The proceeds of the private placement will be used to purchase the additional share ownership interest in the Yangshan Project company as announced in the Corporation's press release of August 24, 2015, to develop the e-commerce business as announced on the Corporation's press release of June 22, 2015, and for general working capital for the Corporation's other business activities.

Ricky Chiu, the President and CEO of the Corporation, has acquired the whole Debenture issued under this Private Placement. Mr. Chiu currently owns 16,747,922 common shares which represent 20.285% of the total 82,562,278 issued common shares of the Corporation. On a fully diluted basis, he would own 110,497,922 common shares, which would represent 62.67% of a total issued 176,312,278 common shares if the Debenture was converted in the first year of its term or 97,997,922 common shares which represent 59.82% of a total issued of 163,812,278 common shares if the Debenture was converted in the second year of its term. The issuance of the Debenture and Warrants was a related party transaction under the Policies of the TSX Venture Exchange, and was approved by the shareholders (other than Ricky Chiu and his affiliates) of the Corporation representing 98.73% of the votes cast at a special meeting of shareholders held on October 19, 2015.

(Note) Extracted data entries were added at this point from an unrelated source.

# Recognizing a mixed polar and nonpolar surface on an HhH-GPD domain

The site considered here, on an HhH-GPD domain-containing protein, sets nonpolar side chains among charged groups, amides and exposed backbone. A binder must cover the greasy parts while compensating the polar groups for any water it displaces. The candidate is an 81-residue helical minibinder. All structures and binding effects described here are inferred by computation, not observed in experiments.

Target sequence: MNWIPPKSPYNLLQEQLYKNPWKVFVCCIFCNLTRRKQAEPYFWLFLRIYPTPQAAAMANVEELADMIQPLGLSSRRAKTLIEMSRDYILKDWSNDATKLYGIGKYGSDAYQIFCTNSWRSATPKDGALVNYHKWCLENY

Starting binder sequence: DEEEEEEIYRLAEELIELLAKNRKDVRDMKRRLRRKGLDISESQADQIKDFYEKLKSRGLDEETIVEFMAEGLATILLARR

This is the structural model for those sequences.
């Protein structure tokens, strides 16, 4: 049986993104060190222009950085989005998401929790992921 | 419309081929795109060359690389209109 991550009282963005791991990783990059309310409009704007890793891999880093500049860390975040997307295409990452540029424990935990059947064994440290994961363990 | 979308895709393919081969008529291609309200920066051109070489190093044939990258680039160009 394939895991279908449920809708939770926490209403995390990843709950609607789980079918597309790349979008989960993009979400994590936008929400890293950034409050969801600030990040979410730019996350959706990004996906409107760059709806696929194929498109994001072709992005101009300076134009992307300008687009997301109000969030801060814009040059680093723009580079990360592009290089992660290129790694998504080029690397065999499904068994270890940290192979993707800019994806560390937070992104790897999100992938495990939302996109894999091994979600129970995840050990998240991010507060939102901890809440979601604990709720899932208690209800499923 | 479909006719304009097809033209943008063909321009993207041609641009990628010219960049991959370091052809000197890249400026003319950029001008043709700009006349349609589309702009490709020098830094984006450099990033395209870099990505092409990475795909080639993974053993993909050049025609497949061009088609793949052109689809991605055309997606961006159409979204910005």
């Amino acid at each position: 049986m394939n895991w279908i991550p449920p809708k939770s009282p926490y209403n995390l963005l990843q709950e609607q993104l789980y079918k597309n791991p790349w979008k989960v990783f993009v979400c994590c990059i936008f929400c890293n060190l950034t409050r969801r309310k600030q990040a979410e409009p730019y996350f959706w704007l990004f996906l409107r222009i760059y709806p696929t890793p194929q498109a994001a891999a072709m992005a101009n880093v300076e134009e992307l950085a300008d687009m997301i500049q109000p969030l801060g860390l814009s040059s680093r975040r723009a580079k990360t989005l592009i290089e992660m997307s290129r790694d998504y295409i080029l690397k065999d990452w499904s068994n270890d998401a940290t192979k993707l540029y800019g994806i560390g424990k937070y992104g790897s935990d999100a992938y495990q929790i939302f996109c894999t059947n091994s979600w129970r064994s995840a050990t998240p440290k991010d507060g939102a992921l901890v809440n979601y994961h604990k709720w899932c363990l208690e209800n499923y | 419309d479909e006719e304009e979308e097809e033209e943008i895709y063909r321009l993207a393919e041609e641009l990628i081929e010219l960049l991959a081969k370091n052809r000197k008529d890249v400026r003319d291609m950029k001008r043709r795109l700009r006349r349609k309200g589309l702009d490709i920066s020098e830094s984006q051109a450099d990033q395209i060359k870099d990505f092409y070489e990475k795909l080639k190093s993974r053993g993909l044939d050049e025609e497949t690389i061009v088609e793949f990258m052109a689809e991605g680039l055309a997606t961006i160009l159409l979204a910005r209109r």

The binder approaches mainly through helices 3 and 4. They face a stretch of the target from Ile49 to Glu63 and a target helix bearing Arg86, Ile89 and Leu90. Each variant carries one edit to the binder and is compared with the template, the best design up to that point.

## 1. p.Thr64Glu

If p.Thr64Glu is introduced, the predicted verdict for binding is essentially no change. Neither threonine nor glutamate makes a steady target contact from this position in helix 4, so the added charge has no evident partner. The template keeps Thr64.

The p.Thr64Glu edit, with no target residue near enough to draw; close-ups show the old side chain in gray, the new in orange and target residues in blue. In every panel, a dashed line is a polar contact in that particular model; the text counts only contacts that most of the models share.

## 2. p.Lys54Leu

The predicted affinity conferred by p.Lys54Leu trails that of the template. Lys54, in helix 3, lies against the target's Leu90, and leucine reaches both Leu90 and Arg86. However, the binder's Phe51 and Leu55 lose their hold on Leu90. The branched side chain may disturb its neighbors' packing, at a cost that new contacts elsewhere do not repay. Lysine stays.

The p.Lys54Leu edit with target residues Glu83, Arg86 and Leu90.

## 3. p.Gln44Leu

Mr. Chiu said, "I am very excited to close this private placement, which represents a substantial investment and commitment by myself in Grand Power, its employees and its future." He added, "We look forward to using the additional capital to grow our core business, plus as mentioned previously, expand and diversify our operations into e-commerce and acquire a larger stake in the Yangshan Port project, which should provide significant benefit to the Company and our shareholders in the coming years."

About Grand Power Logistics Group Inc.

Grand Power operates principally through its wholly owned Hong Kong based subsidiary, Grand Power Express International Limited (GP Express), and provides air-freight forwarding and sea-freight services, customs brokerage, logistics, warehousing and distribution, as well as other value added services. GP Express has established operations in various regions, particularly in the Greater Pearl River Delta (GPRD), one of China's largest economic regions. GP Express' Subsidiaries or Branch Offices in this region are located in Macau, Shenzhen and Guangzhou. GP Express also operates in other regions through Subsidiaries and Branch Offices or Supporting Offices in Shanghai, Beijing, Tianjin and Xiamen. For more information, please visit http://www.grandpowerlogistics.com.

Forward-looking Information

Statements included in this press release that are not historical facts may be considered "forward looking statements." All estimates and statements that describe the Company's objectives, goals or future plans are forward looking statements. Forward-looking statements involve inherent risks and uncertainties where actual results could differ materially from those currently anticipated.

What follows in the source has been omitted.